Trieste, 15 Ottobre. Operavano  in diversi paesi d’Europa, soprattutto quelli dell’Est, Serbia, Ucraina, Bosnia, Croazia, Isole Marshall, Siria, Giordania, ma anche S.Marino, alcuni imprenditori che erano riusciti a mettere in piedi un giro d’affari, sporchi secondo la GdF, da 300 mln di euro. Il campo è quello del commercio di tessuti.

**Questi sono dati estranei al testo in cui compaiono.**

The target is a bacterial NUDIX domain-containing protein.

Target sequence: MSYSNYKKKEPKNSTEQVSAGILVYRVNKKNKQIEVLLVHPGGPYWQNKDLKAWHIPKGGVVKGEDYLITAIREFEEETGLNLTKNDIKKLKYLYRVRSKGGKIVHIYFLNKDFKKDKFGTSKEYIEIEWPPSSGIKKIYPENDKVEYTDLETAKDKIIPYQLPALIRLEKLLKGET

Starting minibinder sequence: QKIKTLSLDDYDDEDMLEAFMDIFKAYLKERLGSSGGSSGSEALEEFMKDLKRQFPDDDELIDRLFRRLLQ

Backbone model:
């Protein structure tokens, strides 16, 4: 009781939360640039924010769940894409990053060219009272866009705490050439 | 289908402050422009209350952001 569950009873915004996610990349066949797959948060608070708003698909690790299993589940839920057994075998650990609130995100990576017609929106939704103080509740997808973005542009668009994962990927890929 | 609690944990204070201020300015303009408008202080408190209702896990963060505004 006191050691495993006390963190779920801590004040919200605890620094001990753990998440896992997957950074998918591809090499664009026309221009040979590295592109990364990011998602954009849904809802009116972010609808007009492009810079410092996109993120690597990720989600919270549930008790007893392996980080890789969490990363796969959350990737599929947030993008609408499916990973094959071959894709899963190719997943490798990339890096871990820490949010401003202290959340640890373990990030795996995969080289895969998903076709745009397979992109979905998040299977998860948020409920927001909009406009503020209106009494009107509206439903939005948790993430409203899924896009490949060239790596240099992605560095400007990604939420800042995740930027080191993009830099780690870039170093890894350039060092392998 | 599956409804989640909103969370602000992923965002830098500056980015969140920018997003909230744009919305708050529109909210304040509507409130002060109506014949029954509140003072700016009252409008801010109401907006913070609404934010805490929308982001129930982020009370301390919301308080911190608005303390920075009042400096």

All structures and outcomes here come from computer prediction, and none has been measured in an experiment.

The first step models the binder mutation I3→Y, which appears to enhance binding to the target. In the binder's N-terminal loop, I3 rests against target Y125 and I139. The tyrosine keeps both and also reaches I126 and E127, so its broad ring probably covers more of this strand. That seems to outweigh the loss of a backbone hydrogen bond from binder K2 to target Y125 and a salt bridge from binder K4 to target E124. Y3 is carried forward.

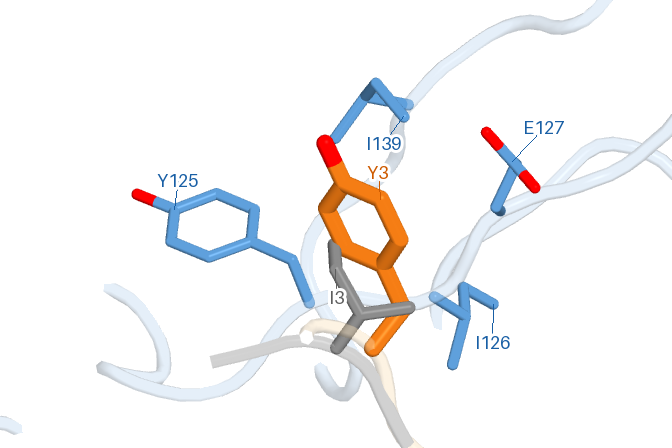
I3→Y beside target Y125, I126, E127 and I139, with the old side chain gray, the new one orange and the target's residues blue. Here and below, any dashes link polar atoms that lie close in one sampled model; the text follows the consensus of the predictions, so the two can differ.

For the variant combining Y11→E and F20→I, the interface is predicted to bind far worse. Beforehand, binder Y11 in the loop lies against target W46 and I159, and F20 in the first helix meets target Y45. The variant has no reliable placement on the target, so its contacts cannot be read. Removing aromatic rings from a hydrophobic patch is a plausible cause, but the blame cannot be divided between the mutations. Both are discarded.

L’operazione che porta il nome ad hoc di “maglie larghe” ha portato all’arresto di un funzionario doganale di 55 anni ( che è anche un imprenditore di Monfalcone) e un proprietario di un’azienda di trasporti. Fondamentali questi ultimi per la frode ipotizzata dal pm Lucia Badovin, della procura di Trieste. Il commercio fittizio avveniva tra una quindicina di società site nel nord-Italia, tra Lombardia e Friuli soprattutto, amministrate pare da un altro imprenditore, almeno alcune, tutt’ora ricercato e svariate altre aziende estere “compiacenti”.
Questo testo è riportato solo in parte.